Violent crime in city is the result of poor drug policy more than anything, not the city's ethnic demographics, nor gun laws.


GDP is a bad predictor of living conditions. Consider also that most EU police will never be victims of assault, let alone with a weapon like a knife or a gun. With or without guns, there is a higher tendency for violence in some places in the US, even though it's been decreasing steadily.


I think violent crime is more a result of large economic inequality, and the US loves to breed poverty. Brazil, for example, is also a country with a lot of economic inequality. And economic inequality can be the result of having many different ethnicities, combined with racism.

The test here would be to compare the violent crime rate in cities with high ethnic diversity and high economic inequality, with cities with high diversity but low inequality. Or low diversity but high inequality.


Thank you, that has given me a new train of thought to ride.

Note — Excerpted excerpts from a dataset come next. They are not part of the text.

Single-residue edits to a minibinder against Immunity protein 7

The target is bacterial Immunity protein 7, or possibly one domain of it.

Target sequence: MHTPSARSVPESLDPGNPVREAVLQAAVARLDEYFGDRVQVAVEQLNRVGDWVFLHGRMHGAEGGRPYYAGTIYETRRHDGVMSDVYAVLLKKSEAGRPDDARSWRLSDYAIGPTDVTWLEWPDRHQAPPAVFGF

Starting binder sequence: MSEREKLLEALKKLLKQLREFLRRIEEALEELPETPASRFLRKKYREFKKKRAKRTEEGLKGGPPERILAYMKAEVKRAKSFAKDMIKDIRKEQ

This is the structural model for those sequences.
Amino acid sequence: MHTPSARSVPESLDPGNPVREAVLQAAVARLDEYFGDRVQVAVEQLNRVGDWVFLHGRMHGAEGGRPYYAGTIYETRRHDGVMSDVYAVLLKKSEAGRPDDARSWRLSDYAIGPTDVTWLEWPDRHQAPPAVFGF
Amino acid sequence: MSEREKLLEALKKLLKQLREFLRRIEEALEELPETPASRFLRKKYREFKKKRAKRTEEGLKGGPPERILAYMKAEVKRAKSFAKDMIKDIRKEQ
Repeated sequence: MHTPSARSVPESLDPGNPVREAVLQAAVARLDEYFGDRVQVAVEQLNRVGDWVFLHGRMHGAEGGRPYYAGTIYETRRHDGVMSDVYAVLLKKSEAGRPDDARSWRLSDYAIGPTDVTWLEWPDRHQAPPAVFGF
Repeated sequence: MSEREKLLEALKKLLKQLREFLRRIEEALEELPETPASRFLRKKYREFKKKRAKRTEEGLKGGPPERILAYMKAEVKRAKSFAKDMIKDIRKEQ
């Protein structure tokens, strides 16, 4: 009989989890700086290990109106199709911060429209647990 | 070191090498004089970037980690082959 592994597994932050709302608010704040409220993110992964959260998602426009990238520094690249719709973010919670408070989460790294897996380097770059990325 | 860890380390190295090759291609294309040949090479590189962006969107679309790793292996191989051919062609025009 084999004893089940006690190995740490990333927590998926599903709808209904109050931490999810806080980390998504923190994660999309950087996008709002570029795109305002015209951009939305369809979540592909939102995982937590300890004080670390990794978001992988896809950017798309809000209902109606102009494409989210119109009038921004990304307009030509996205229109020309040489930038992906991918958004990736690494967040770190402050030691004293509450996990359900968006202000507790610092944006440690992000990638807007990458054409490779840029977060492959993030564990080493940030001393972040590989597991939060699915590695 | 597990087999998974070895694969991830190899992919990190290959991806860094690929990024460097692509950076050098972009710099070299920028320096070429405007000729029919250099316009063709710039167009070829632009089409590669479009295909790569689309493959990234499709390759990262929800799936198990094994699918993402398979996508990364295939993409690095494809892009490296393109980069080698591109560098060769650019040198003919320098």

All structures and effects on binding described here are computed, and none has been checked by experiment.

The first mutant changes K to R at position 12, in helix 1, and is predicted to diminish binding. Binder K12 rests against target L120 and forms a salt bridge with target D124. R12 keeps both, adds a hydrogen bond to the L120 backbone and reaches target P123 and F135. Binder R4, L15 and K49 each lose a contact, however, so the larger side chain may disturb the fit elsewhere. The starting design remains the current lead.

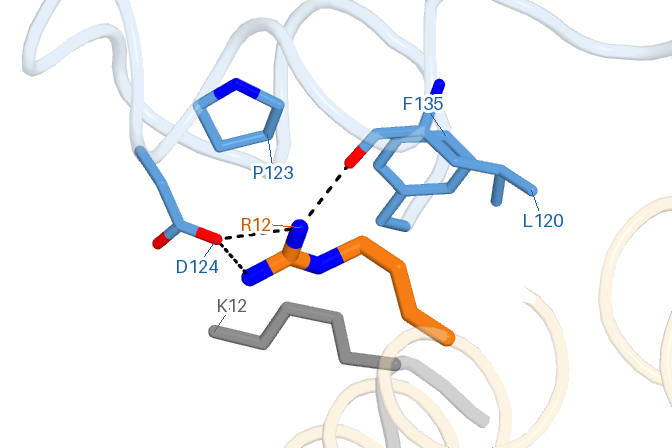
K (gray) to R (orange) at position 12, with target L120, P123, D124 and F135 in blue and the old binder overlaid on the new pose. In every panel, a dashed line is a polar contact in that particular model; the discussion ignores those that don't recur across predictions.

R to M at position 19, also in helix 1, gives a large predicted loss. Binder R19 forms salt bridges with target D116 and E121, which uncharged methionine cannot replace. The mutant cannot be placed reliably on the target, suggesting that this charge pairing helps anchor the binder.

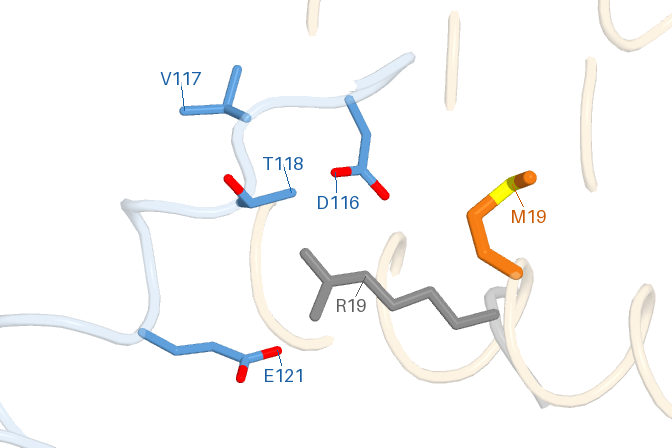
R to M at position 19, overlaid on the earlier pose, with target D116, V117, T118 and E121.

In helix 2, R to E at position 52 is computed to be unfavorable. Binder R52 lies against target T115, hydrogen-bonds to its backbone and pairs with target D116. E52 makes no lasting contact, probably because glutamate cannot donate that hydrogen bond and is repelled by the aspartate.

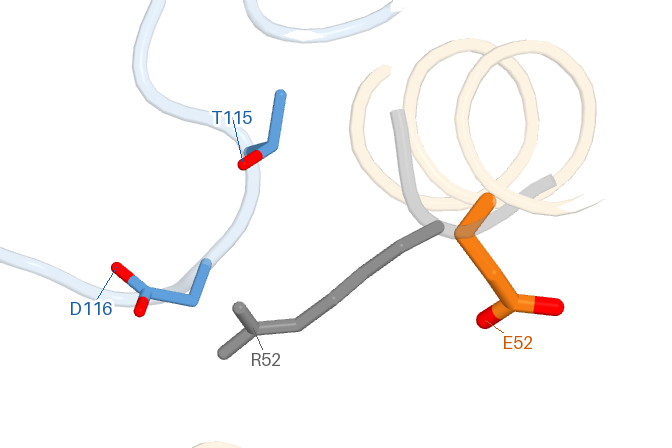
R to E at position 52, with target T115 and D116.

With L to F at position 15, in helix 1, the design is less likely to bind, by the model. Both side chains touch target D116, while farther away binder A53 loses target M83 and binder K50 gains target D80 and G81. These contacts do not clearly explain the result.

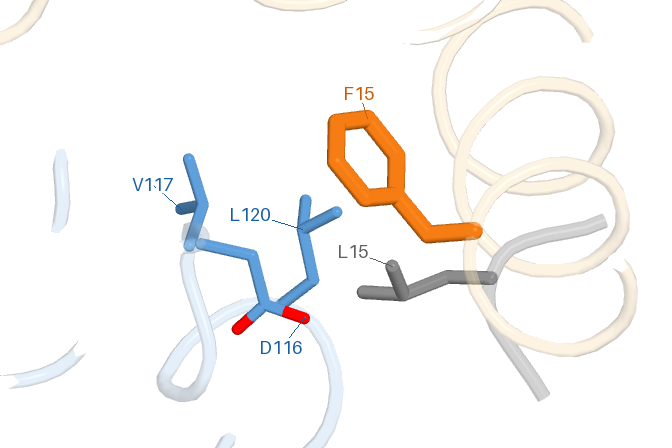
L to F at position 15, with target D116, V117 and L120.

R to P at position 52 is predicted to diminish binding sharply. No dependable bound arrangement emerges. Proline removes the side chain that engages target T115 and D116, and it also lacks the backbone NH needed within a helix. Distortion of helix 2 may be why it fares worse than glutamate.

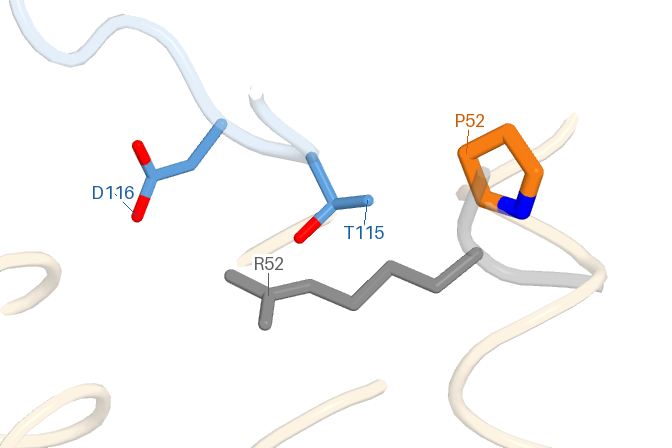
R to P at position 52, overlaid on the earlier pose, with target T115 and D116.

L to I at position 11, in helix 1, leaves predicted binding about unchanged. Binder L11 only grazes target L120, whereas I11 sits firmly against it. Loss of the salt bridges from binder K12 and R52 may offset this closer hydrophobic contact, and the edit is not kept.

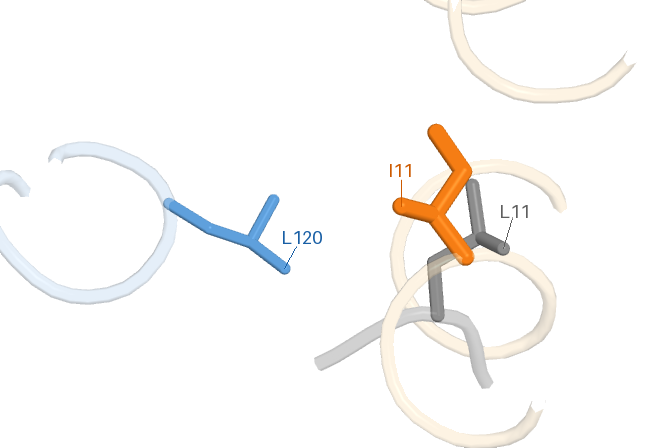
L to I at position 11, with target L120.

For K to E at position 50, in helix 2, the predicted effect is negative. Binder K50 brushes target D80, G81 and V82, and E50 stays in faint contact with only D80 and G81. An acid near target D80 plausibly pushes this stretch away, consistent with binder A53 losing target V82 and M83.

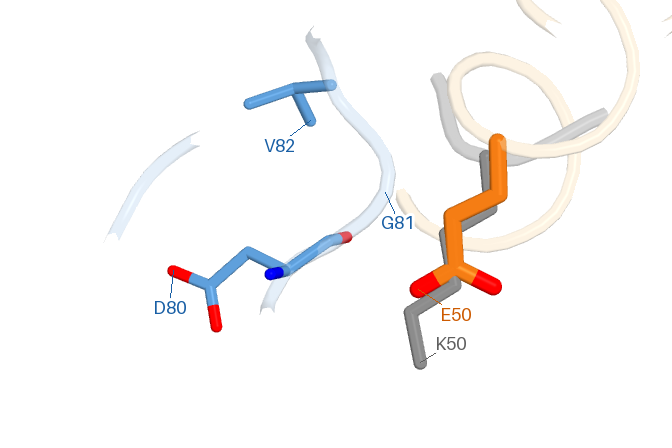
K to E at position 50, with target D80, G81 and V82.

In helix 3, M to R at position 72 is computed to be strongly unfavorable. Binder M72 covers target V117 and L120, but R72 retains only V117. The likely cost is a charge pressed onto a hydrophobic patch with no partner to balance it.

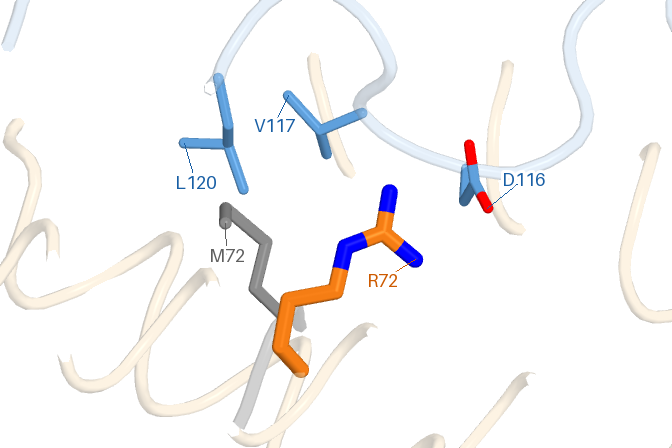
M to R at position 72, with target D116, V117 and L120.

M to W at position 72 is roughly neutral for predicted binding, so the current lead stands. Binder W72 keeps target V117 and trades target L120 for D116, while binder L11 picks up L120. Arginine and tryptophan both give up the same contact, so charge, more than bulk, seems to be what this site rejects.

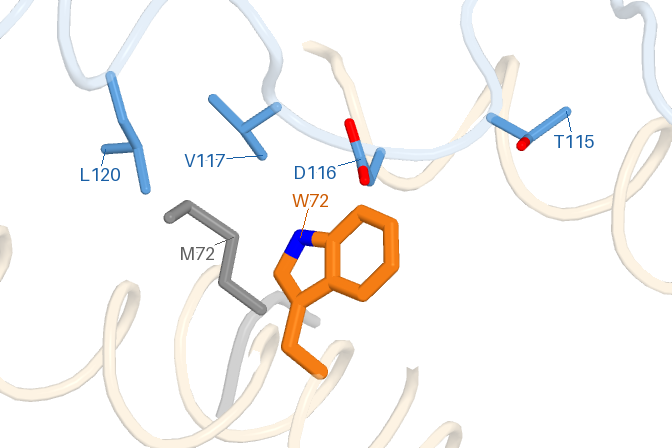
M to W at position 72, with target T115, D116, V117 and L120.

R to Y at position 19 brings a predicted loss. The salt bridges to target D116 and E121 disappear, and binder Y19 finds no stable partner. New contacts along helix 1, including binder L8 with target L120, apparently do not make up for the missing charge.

It's an important factor to consider. Just because you copy, say, the legislative system of Switzerland isn't going to give you Swiss outcomes. There was a story about some Latin American nations trying to copy Swedish style practices and it turned out an absolute disaster. In Japan, if you leave a cell phone in a coffee shop, you can come back hours later and it will be given to you. In Russia, not so much. In the 80s there was an effort -- the early shoots of globalism -- of trying to "industrialize" west Africa by trying to import Western European-style management and business practices, and all of these projects failed, and some resulted in large debt loads being carried. One wonders what could have happened if they just let Africa be Africa and develop its own industries with its own practices at its own pace. You are not going to get English property rights or rule of law, but you will get something that actually works in the local environment, which is more important, IMO.


> Why compare the US to Europe?

Because we want to compare the US to places that people find comparable and desirable and, gosh, maybe even slightly superior, rather than places that people find to be totally undesirable.

We also would like to compare the US to places that might have statisitical similarity. A good example of this is Canada: lots of people claim cause/effect in the US for laws about underage drinking, yet Canada had a similar decrease in underage drinking without changing any of their laws. This contradicts those who claim that public policy changes were responsible.

In addition, European countries help show that sometimes there are other solutions than just "more guns". And, what some of the fallout from BLM changes is showing is that disarming initial responders rather than always just sending in armed police seems to result in positive results to the system.

We look to Europe because sometimes they are exemplars and that while maybe we shouldn't blindly just do what they do, perhaps we might want to think about and emulate what they do right.